Depuis 2022, deux cordons d’oyats (ammophiles) stabilisent la langue occidentale. Les études montrent un recul divisé par trois en deux ans. La technique, inspirée des « ganivelles » landaises, séduit déjà l’Association nationale des élus du littoral.

Astuces pour une visite responsable au rythme des marées

Respecter ce sanctuaire, c’est avant tout connaître ses règles et ses cycles.

  • Consultez la carte des coefficients : au-delà de 90, le banc se fragmente en îlots.
  • Préférez un débarquement deux heures avant la basse mer pour éviter l’effet « marée montante piège ».
  • Marchez toujours dans la laisse de mer, zone déjà fréquentée.
  • Équipez votre sac d’un cendrier de poche et d’une gourde en inox ; 3 % des macro-déchets collectés en 2023 étaient des mégots.
  • En juillet, assistez au comptage participatif des sternes organisé par la LPO : une expérience unique pour toute la famille.

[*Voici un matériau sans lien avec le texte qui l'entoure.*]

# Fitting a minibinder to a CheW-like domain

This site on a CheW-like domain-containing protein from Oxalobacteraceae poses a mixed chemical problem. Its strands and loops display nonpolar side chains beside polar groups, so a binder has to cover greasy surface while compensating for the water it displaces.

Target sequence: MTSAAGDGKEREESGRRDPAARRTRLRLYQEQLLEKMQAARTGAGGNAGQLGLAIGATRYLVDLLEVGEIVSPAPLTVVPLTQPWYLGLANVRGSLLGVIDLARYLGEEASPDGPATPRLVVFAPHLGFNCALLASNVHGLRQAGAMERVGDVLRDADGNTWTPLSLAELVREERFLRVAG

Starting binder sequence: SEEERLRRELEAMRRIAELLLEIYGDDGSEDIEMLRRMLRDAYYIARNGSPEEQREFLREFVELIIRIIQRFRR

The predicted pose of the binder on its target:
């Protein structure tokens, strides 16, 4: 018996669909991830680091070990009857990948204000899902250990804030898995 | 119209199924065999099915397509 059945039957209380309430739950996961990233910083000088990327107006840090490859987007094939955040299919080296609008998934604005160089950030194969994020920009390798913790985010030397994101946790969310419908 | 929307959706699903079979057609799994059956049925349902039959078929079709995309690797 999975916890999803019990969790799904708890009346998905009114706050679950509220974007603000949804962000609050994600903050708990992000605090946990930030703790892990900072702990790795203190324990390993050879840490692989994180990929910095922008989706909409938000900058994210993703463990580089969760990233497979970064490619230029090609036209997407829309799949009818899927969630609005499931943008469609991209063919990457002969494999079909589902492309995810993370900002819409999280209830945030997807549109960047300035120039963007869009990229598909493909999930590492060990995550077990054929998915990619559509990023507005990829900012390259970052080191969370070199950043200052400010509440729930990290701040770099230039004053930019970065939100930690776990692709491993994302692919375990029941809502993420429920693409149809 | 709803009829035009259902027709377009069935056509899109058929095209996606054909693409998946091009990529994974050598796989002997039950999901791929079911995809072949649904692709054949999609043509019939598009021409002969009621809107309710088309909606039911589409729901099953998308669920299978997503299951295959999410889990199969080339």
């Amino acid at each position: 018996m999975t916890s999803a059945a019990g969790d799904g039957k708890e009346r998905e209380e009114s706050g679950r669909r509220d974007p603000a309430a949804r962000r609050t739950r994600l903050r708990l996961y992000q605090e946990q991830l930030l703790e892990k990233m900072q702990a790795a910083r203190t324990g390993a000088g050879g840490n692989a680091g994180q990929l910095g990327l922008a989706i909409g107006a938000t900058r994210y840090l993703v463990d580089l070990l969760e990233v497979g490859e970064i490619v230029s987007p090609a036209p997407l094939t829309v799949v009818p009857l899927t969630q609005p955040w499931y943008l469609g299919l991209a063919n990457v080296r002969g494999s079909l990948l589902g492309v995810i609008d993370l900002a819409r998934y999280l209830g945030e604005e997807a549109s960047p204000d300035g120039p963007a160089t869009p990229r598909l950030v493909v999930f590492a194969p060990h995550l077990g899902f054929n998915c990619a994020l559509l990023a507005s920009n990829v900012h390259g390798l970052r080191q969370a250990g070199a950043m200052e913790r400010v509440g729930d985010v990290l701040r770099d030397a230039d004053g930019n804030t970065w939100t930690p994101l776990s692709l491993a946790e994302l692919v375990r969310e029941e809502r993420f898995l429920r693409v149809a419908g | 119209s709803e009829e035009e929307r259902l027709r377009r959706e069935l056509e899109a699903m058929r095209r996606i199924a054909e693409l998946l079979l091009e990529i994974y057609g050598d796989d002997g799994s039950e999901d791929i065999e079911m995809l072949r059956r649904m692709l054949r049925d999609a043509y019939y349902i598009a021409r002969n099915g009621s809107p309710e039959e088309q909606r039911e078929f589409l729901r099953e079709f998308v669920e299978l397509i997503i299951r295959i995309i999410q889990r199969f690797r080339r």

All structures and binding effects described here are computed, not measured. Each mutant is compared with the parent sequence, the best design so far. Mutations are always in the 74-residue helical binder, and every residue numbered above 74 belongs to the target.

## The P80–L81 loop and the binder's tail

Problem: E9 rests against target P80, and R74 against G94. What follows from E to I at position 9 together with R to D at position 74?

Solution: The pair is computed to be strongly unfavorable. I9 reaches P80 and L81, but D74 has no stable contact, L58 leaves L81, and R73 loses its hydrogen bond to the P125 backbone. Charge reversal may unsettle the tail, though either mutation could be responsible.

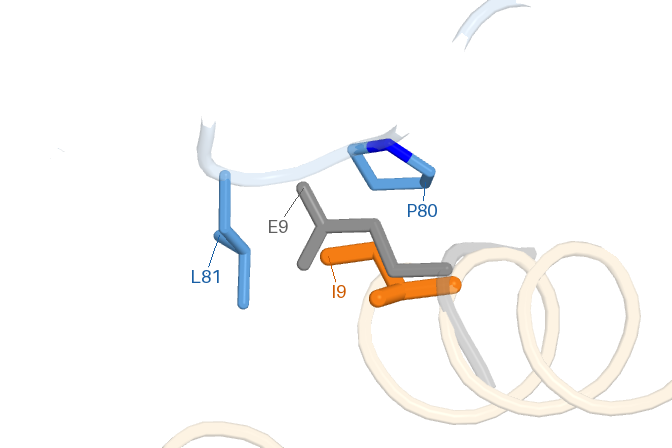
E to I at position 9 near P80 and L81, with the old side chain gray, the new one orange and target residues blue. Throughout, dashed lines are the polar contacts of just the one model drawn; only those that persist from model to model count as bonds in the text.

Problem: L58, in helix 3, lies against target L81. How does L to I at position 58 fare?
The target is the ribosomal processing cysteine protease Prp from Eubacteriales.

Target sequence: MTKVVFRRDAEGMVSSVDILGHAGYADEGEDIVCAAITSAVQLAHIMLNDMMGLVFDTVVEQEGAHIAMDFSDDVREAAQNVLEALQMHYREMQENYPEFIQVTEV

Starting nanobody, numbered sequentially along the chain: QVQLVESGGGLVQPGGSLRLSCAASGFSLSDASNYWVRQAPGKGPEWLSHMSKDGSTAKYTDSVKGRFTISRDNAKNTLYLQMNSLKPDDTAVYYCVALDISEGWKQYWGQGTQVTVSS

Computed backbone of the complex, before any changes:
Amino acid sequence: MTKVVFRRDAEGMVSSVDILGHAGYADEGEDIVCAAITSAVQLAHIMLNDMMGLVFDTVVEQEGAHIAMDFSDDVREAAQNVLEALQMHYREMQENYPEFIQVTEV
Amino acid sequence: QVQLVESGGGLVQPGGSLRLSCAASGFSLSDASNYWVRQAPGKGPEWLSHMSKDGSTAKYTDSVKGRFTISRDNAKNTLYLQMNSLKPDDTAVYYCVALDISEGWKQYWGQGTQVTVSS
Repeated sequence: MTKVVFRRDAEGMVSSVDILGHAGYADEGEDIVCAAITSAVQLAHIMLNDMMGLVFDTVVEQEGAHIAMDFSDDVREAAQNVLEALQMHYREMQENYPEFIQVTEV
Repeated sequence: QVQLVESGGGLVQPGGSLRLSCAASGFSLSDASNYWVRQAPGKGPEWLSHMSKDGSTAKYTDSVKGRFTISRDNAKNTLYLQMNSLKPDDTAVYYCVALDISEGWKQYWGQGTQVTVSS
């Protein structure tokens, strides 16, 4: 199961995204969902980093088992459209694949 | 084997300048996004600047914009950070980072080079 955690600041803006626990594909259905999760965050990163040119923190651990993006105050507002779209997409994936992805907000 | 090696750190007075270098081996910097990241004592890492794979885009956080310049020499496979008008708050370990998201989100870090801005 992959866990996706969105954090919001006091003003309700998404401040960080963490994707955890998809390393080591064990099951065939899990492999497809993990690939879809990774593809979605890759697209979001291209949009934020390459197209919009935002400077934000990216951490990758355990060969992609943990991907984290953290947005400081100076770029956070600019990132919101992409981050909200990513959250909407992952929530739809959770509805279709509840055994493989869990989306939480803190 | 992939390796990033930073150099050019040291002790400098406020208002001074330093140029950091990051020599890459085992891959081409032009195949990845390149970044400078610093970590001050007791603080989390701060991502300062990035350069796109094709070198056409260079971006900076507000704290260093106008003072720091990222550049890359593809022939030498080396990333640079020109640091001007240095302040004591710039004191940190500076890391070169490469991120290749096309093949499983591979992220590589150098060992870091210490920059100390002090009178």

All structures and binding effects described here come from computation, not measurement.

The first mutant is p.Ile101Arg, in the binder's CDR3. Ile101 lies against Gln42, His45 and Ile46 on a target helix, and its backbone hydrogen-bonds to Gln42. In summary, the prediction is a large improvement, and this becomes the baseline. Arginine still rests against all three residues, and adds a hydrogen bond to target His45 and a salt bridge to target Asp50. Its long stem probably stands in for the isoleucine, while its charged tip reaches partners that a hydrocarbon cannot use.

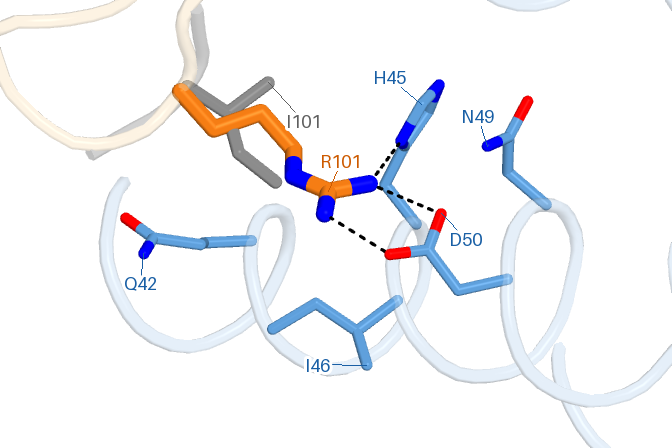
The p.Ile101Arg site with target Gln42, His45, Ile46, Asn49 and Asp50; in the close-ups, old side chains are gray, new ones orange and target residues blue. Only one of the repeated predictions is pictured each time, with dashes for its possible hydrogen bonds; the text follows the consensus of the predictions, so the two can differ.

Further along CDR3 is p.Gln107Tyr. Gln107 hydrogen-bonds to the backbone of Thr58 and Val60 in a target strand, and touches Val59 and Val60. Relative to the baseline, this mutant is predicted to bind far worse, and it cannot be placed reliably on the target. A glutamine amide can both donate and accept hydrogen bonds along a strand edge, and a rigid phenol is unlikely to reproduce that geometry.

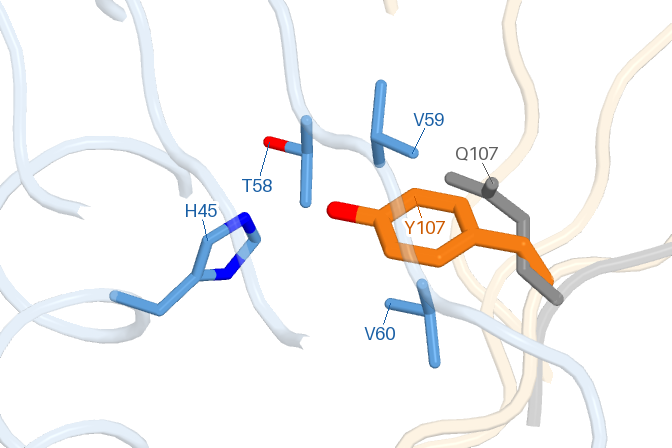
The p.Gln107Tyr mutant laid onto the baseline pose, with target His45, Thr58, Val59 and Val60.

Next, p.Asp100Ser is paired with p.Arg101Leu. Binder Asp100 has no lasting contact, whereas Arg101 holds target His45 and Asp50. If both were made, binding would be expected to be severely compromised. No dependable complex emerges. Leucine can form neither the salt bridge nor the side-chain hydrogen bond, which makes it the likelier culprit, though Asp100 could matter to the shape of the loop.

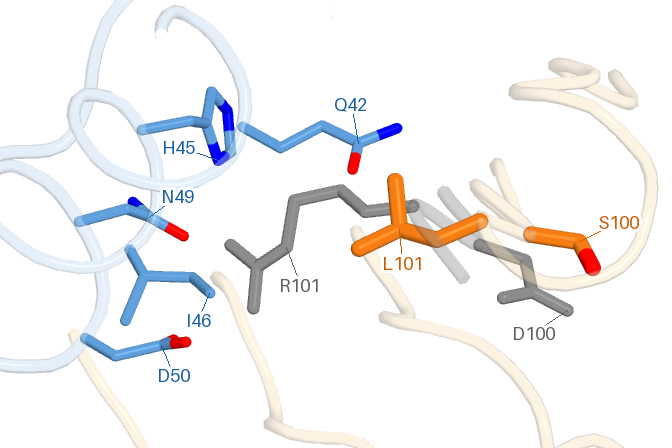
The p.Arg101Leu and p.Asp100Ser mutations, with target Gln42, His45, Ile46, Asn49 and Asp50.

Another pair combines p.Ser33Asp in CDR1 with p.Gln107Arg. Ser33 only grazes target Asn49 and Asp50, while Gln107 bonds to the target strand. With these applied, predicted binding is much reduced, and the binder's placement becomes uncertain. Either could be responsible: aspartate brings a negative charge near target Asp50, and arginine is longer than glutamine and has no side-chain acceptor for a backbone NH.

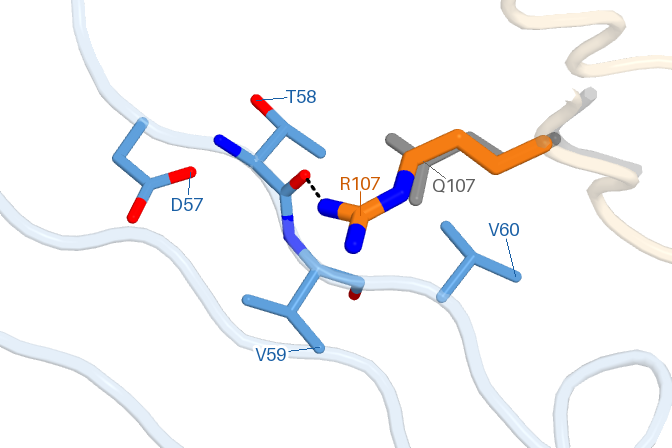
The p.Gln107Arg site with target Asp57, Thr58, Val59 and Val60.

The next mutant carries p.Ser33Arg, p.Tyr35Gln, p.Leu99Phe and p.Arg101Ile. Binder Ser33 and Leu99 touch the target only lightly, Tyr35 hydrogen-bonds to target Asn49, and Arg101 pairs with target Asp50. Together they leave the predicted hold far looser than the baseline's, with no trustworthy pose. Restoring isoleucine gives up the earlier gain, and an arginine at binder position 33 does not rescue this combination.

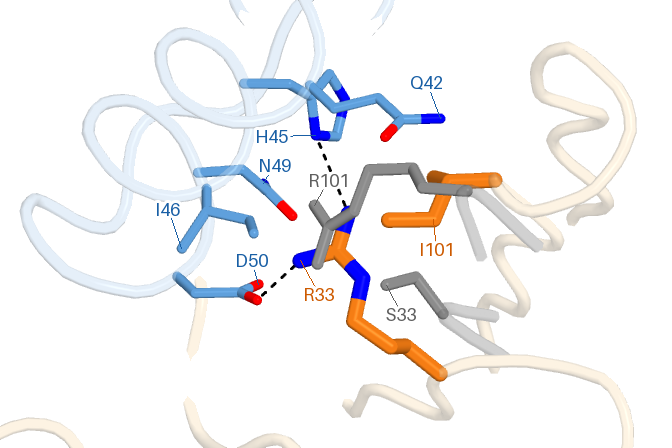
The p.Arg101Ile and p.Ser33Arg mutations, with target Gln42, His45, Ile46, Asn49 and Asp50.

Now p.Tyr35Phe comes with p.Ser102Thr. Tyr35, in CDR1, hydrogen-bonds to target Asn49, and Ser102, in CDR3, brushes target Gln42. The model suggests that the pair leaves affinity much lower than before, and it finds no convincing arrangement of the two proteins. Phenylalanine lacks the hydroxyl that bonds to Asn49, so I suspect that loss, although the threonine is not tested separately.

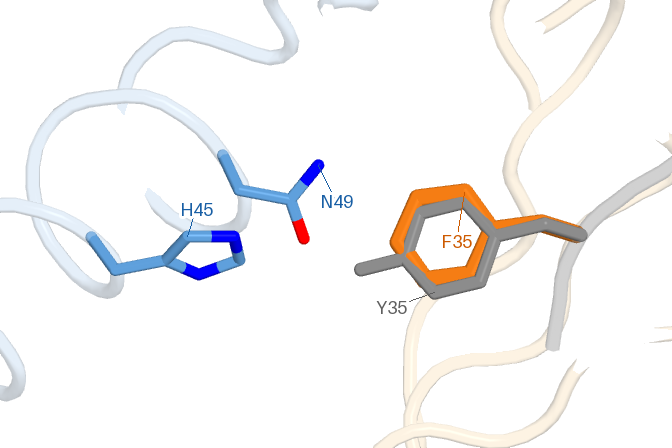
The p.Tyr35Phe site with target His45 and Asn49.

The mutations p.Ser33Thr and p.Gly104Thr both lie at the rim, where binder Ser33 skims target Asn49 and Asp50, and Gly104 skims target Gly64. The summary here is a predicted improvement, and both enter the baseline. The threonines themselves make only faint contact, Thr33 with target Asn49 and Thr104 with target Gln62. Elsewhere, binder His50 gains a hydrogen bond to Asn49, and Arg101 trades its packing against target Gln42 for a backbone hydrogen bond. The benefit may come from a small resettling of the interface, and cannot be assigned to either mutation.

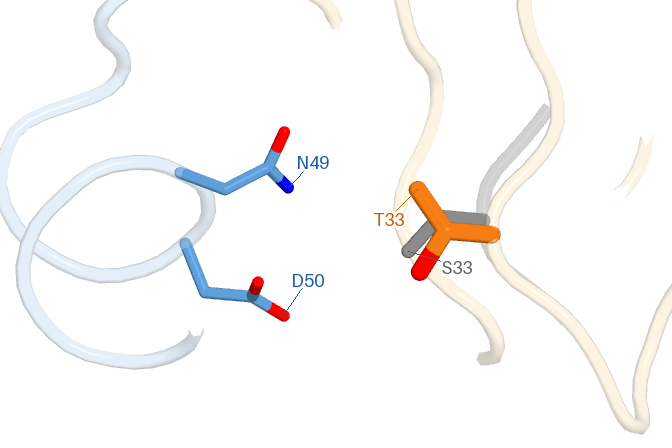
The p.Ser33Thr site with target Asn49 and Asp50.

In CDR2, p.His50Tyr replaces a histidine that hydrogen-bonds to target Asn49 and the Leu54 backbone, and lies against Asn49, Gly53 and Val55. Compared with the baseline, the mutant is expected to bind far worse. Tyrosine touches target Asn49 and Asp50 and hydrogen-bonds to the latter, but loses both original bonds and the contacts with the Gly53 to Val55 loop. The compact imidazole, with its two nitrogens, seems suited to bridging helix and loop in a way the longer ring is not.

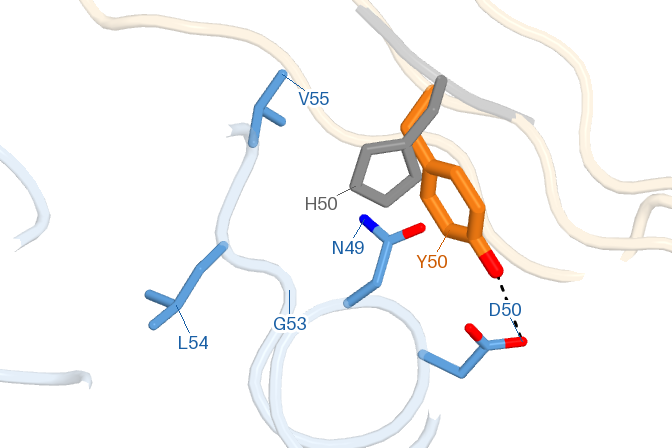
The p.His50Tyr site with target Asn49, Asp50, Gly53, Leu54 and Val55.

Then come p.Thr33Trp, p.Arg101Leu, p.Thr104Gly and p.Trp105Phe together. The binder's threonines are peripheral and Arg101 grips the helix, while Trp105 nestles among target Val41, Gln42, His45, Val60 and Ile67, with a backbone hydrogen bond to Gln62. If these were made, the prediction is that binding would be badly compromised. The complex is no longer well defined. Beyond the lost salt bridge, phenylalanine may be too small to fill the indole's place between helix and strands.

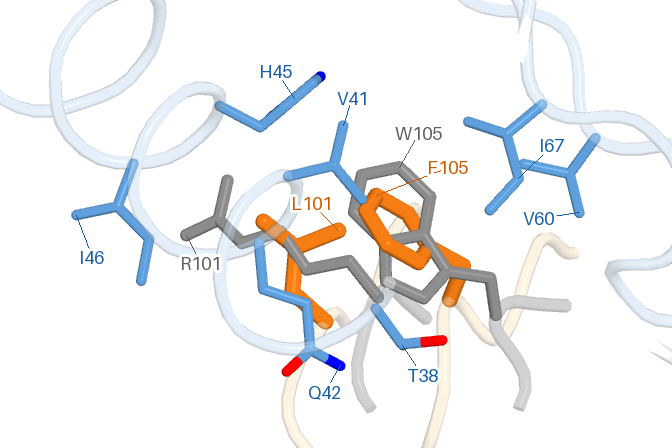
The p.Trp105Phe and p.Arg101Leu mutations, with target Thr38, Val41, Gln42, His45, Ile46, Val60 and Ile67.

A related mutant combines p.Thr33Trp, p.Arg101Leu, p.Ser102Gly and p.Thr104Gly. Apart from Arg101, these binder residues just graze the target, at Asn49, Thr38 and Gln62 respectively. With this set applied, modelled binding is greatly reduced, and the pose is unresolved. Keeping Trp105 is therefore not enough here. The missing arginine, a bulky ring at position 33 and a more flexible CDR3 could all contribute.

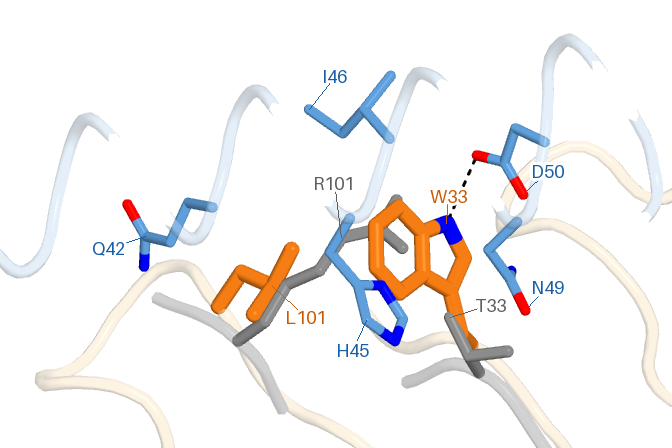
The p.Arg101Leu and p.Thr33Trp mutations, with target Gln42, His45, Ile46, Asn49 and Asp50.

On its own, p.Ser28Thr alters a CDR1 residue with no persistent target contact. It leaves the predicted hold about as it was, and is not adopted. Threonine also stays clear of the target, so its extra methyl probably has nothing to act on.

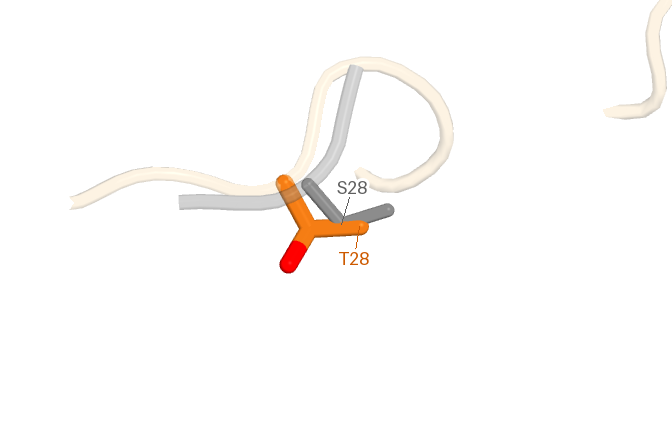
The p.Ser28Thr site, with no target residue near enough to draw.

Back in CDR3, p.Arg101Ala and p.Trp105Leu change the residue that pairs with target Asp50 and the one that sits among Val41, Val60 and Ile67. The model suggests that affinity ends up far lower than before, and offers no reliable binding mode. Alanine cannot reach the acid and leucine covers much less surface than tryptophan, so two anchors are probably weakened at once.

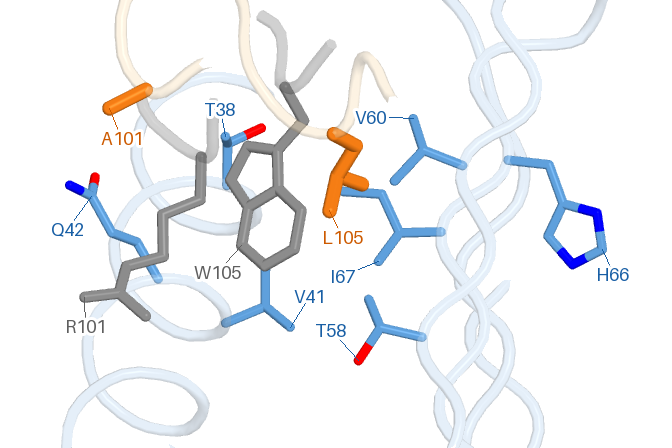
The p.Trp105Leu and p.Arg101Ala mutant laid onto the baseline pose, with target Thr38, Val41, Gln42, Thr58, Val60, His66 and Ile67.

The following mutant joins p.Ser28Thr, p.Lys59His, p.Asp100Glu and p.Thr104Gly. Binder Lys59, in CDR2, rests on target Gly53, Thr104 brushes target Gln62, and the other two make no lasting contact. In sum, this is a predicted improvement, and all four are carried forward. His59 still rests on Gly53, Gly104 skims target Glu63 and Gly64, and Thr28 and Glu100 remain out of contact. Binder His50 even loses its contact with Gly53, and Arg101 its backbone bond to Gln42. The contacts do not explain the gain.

À combiner lors de votre séjour

  • Dégustation d’huîtres à Gujan-Mestras, capitale ostréicole,
  • Session de surf matinale à la Salie, spot voisin,
  • Balade à vélo dans la pinède landaise jusqu’au domaine de Certes.

Chaque activité tisse des liens entre littoral, forêt et patrimoine gastronomique, facilitant un futur maillage éditorial sur les sujets de la glisse, de l’ostréiculture ou du slow tourisme.


Le soir, lorsque les derniers flâneurs quittent le banc et que les sternes retrouvent leur royaume, je reste quelques minutes, pieds nus dans l’eau tiède. Le vent livre des secrets d’iode, le sable respire encore la chaleur solaire. Si, comme moi, vous ressentez ce frisson d’appartenance, laissez votre curiosité vous guider : d’autres histoires du Bassin n’attendent que votre regard. À très bientôt au gré des marées.